◆ Problem requirements ◆
Check each line of the material that follows, and copy those holding the string "STAS".

===============

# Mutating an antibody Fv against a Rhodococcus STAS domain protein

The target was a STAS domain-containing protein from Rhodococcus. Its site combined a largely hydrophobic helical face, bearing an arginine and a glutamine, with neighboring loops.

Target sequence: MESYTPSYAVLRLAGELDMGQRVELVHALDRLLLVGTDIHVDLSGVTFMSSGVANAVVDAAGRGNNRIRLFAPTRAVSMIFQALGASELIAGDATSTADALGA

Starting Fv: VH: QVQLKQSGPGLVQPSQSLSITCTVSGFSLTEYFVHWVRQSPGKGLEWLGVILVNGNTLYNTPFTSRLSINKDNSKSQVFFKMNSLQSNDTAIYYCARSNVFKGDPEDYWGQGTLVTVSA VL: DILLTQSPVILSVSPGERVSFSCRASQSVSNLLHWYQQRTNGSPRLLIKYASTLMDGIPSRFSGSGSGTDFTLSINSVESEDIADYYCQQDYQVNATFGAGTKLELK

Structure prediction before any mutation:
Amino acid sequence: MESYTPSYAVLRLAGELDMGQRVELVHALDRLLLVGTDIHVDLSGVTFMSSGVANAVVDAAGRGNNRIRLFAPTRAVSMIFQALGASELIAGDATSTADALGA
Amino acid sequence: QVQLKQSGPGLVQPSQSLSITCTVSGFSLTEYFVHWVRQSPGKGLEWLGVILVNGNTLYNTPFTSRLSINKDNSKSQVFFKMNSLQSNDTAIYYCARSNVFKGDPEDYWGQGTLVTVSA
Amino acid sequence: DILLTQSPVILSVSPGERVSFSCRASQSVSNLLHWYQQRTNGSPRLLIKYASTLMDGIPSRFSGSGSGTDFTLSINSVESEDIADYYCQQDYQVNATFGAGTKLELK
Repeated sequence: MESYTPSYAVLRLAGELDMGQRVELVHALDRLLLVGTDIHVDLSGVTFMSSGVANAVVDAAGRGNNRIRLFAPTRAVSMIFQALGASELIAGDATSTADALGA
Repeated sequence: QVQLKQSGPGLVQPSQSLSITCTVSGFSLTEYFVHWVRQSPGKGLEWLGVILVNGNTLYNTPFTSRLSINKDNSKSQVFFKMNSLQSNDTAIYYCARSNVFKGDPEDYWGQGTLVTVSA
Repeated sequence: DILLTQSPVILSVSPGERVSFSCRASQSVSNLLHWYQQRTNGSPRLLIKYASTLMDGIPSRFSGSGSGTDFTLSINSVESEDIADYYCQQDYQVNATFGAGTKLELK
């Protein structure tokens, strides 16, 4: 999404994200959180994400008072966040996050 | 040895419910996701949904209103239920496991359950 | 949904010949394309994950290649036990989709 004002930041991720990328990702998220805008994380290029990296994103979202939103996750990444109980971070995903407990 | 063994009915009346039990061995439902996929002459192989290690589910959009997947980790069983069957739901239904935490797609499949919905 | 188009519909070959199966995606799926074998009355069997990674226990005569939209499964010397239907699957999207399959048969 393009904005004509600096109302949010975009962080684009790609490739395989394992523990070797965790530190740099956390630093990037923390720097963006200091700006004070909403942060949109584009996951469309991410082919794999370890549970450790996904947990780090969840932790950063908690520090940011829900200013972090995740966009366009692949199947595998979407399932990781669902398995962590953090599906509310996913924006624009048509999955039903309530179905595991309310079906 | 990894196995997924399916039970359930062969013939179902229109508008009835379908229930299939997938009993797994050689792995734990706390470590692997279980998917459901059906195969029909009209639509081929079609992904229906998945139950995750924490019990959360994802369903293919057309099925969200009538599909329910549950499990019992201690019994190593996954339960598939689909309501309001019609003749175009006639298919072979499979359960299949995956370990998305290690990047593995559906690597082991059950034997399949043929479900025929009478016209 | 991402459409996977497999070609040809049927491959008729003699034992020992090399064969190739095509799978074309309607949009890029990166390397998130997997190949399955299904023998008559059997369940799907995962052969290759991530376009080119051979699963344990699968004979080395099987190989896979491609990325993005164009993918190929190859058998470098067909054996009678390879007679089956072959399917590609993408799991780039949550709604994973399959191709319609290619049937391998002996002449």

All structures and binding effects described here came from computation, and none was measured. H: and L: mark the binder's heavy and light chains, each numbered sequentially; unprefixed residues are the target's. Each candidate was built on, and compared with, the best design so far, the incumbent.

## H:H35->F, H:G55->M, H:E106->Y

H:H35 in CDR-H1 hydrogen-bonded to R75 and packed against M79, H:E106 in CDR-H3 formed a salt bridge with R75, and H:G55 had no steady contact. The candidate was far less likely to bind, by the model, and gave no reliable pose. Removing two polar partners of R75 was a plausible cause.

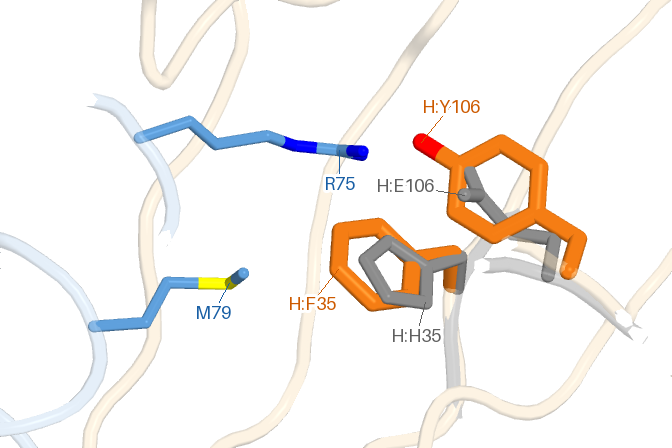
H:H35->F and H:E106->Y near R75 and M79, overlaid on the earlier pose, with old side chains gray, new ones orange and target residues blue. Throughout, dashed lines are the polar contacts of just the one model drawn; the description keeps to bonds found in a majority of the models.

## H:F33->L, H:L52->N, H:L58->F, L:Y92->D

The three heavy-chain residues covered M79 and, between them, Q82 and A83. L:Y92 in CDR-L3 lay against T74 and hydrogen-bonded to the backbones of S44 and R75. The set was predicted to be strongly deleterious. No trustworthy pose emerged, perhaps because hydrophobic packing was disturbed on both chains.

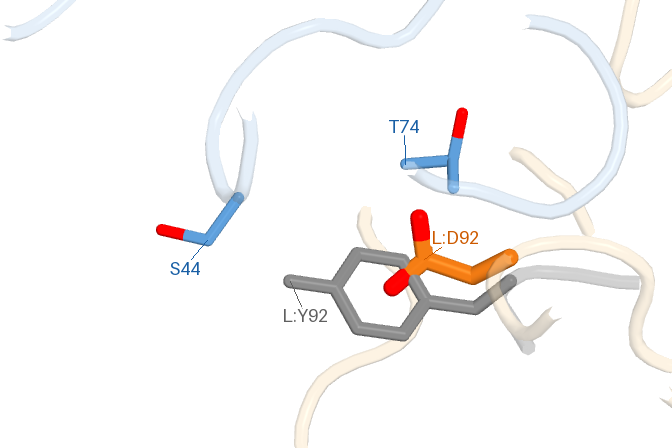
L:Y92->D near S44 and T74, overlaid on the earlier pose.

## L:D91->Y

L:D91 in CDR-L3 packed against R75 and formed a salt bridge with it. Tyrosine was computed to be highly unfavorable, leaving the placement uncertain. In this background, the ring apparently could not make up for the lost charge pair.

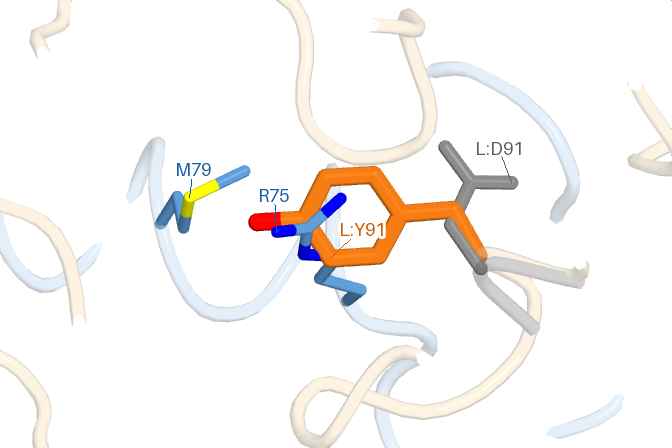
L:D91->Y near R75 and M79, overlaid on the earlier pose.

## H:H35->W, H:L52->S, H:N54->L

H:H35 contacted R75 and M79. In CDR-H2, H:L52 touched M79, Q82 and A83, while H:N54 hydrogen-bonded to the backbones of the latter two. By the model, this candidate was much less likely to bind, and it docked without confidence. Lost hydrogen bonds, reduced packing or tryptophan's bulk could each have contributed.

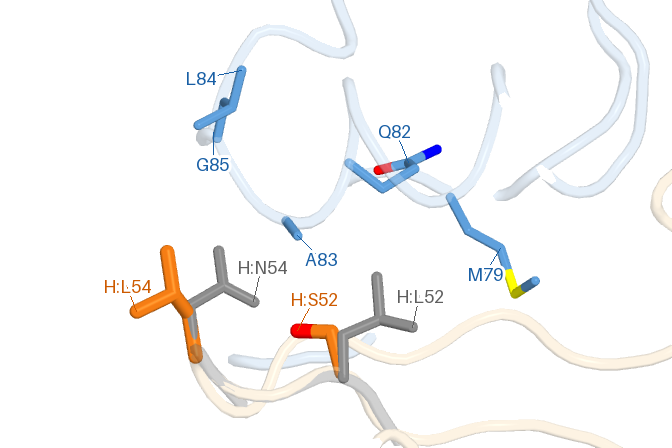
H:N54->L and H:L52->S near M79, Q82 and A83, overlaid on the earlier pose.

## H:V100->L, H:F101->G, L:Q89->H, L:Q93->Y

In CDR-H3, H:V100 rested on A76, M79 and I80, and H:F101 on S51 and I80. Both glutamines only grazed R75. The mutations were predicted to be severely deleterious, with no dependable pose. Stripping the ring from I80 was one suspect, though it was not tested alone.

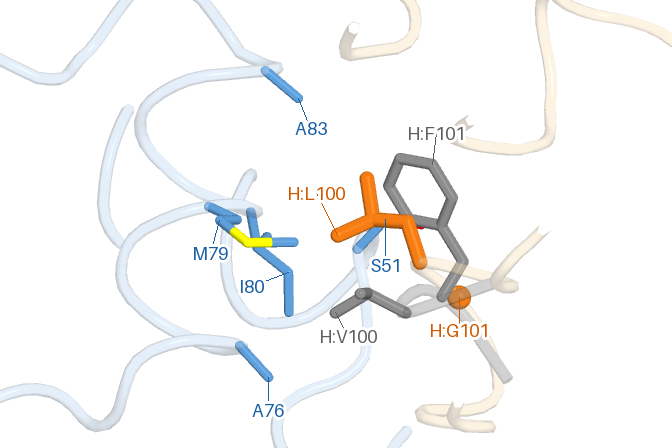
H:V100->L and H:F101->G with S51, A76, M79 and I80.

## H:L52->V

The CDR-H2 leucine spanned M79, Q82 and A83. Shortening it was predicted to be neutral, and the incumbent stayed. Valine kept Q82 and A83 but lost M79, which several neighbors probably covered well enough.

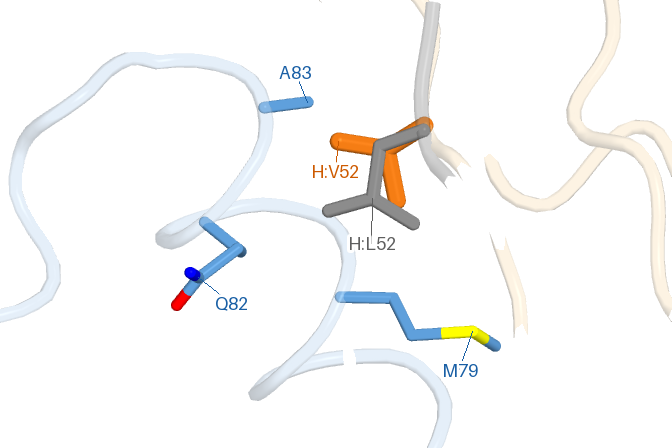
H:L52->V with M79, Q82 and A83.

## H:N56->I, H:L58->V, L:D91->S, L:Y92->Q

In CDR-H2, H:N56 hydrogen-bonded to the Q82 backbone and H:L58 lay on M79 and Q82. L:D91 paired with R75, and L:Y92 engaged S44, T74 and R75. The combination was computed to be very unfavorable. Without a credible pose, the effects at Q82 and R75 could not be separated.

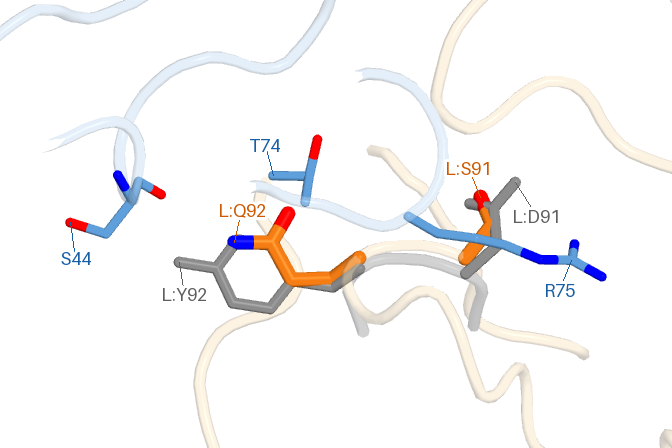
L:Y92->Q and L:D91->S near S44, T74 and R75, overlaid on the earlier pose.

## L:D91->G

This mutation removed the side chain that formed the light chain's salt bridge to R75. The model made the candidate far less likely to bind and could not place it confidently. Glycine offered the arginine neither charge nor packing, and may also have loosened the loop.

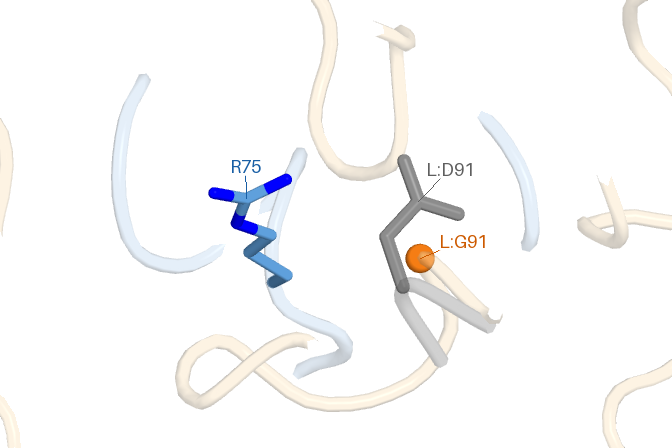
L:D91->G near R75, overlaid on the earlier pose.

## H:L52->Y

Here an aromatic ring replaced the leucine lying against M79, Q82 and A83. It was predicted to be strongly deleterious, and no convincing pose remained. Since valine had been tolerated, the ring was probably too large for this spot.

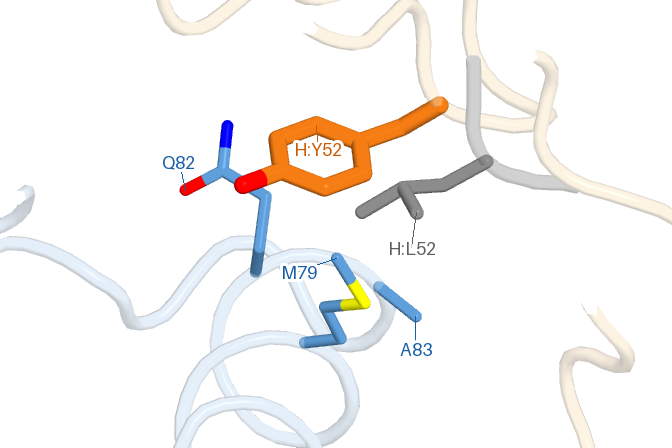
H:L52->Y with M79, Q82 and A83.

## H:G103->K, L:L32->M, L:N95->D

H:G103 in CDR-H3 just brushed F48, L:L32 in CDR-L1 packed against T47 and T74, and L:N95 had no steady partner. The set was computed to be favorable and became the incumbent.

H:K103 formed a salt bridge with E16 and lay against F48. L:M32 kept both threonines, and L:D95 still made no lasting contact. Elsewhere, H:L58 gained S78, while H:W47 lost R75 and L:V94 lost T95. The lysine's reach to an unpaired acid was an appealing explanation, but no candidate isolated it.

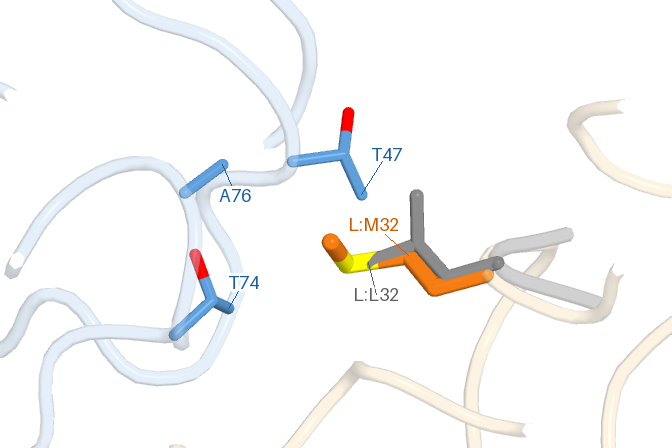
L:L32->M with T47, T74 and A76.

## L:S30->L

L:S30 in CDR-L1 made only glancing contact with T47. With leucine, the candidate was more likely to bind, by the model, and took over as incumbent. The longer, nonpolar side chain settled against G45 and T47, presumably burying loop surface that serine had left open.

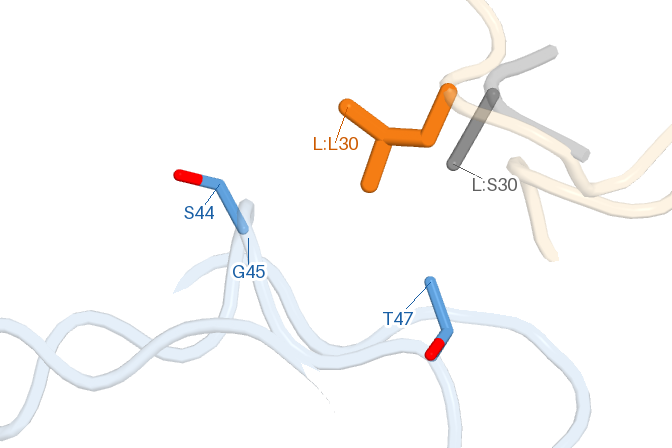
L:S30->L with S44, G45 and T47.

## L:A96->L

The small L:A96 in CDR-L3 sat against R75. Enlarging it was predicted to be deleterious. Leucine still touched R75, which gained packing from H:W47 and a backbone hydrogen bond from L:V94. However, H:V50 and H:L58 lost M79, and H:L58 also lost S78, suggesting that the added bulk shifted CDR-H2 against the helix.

===============

◆ Answer to this problem ◆
# Mutating an antibody Fv against a Rhodococcus STAS domain protein
The target was a STAS domain-containing protein from Rhodococcus. Its site combined a largely hydrophobic helical face, bearing an arginine and a glutamine, with neighboring loops.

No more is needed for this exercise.